* What to produce *
Emit the line that holds "## 1. L17S+L18F+R57N+L62M" and all lines following it through the end of the data, verbatim, and nothing else.

* Provided information *
=-=-=

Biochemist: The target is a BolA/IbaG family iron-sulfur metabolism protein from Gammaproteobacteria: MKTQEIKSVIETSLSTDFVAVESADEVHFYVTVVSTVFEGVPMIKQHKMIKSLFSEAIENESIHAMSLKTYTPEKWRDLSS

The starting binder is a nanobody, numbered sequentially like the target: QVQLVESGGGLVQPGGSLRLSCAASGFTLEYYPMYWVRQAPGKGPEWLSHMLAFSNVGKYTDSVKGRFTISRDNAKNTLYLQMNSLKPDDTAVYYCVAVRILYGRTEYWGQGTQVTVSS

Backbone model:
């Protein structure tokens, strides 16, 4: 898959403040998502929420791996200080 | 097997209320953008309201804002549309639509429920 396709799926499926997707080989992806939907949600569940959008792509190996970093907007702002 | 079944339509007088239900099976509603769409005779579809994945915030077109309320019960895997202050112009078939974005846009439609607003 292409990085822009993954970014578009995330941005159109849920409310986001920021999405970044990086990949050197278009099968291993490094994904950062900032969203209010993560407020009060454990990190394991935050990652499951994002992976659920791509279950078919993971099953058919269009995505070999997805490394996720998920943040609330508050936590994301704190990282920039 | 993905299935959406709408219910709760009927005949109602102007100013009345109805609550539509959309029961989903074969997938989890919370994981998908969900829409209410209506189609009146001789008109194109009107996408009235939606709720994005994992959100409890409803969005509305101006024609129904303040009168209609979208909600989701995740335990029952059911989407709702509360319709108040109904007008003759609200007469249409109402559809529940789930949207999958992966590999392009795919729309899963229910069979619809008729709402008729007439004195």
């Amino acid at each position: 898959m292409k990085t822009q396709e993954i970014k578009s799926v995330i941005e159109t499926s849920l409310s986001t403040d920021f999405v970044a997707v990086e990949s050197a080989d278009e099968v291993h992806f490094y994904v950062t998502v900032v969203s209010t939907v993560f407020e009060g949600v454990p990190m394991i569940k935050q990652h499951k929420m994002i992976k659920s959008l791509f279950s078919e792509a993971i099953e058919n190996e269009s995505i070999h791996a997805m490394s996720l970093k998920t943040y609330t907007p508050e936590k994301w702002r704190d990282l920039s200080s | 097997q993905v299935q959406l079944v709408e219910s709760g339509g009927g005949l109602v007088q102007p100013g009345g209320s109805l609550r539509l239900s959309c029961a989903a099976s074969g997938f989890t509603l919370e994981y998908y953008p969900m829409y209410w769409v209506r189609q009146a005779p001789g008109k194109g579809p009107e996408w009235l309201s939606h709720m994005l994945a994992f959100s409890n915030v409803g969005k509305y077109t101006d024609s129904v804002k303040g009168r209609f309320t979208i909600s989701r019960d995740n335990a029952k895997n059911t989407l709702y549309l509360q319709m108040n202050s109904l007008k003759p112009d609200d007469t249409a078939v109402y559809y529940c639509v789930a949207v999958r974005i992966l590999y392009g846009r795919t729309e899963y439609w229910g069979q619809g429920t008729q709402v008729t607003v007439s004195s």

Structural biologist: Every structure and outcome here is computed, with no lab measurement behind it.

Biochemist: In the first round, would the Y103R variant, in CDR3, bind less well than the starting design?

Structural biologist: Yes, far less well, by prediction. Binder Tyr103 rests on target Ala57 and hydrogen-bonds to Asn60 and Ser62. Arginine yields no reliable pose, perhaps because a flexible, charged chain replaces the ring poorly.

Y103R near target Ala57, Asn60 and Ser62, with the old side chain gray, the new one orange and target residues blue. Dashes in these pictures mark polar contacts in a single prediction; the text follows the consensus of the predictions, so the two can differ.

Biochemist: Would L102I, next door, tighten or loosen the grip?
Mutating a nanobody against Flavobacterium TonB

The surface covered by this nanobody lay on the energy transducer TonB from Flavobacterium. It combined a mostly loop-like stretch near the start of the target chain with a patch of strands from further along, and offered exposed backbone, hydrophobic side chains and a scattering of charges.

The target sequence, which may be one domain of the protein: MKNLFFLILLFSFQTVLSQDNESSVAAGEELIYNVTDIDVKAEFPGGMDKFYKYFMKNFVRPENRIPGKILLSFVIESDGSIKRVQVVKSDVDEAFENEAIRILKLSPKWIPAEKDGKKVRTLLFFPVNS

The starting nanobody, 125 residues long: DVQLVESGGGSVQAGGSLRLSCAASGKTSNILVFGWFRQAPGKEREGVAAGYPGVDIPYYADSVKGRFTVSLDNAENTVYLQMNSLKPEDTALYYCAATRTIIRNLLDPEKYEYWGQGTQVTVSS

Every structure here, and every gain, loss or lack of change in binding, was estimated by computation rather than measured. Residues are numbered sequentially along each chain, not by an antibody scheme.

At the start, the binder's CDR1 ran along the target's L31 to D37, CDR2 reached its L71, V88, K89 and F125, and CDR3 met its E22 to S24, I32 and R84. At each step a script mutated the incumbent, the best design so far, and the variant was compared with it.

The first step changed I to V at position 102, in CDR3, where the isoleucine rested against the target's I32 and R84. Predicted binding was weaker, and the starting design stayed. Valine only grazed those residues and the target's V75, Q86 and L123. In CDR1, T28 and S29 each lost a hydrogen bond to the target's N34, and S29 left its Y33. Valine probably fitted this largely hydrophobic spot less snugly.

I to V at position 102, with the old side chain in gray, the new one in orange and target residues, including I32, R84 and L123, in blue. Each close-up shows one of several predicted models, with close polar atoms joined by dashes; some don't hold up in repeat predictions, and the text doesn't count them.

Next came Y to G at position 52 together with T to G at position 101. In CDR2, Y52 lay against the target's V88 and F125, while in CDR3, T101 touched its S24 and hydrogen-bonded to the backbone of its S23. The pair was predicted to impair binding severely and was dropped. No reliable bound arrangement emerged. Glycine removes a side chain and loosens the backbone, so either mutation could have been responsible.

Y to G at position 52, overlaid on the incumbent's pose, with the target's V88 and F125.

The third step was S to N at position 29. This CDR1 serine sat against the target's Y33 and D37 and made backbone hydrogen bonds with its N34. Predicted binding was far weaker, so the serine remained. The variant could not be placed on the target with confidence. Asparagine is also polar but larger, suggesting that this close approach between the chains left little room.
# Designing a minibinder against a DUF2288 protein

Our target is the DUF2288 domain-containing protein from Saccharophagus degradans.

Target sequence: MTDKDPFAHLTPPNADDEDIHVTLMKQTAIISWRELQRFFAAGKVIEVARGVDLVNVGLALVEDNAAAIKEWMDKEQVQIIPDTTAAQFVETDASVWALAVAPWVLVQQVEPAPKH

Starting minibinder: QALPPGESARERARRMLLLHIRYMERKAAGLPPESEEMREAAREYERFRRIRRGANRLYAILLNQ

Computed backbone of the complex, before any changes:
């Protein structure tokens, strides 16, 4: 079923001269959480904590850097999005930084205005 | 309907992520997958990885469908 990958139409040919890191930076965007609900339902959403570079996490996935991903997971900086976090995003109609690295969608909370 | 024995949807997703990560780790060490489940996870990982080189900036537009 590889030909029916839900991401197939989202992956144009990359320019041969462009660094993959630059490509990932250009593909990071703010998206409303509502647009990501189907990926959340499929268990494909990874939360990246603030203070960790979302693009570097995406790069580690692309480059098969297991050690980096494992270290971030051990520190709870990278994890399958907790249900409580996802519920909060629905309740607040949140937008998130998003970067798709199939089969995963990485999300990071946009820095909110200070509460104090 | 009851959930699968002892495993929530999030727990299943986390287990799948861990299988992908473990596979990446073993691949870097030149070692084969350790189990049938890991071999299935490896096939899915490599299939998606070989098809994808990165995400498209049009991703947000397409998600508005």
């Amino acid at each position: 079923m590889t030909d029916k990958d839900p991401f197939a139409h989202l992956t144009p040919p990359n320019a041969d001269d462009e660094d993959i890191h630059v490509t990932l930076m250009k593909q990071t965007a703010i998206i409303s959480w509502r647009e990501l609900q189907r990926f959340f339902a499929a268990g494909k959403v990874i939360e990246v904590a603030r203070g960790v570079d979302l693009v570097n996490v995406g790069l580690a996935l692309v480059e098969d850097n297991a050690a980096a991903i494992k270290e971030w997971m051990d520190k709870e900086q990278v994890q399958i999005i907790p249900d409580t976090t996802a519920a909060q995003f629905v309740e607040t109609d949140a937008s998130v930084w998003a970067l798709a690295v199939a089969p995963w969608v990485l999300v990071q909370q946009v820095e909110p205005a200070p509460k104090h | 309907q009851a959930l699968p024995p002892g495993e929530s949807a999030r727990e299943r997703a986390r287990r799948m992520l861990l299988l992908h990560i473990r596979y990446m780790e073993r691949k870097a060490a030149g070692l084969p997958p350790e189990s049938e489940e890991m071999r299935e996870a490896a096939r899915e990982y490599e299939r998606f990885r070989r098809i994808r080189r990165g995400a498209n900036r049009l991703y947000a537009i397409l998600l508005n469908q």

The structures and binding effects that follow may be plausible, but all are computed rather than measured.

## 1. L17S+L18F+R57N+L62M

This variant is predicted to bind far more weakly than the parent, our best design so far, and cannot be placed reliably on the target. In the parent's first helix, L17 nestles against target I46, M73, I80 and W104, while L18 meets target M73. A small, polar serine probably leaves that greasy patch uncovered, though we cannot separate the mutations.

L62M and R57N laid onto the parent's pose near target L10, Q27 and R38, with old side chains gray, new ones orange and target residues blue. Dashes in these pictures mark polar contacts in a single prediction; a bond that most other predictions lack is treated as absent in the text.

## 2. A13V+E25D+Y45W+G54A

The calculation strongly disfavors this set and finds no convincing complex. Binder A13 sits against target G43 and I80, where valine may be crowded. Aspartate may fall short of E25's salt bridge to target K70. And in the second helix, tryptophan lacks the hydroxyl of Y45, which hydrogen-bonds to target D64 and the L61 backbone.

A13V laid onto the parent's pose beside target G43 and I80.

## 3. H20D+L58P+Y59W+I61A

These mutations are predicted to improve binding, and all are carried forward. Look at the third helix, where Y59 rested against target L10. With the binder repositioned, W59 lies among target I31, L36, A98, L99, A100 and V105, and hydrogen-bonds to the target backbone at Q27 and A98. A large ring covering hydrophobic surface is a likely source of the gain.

=-=-=

* Your solution *
## 1. L17S+L18F+R57N+L62M

This variant is predicted to bind far more weakly than the parent, our best design so far, and cannot be placed reliably on the target. In the parent's first helix, L17 nestles against target I46, M73, I80 and W104, while L18 meets target M73. A small, polar serine probably leaves that greasy patch uncovered, though we cannot separate the mutations.

L62M and R57N laid onto the parent's pose near target L10, Q27 and R38, with old side chains gray, new ones orange and target residues blue. Dashes in these pictures mark polar contacts in a single prediction; a bond that most other predictions lack is treated as absent in the text.

## 2. A13V+E25D+Y45W+G54A

The calculation strongly disfavors this set and finds no convincing complex. Binder A13 sits against target G43 and I80, where valine may be crowded. Aspartate may fall short of E25's salt bridge to target K70. And in the second helix, tryptophan lacks the hydroxyl of Y45, which hydrogen-bonds to target D64 and the L61 backbone.

A13V laid onto the parent's pose beside target G43 and I80.

## 3. H20D+L58P+Y59W+I61A

These mutations are predicted to improve binding, and all are carried forward. Look at the third helix, where Y59 rested against target L10. With the binder repositioned, W59 lies among target I31, L36, A98, L99, A100 and V105, and hydrogen-bonds to the target backbone at Q27 and A98. A large ring covering hydrophobic surface is a likely source of the gain.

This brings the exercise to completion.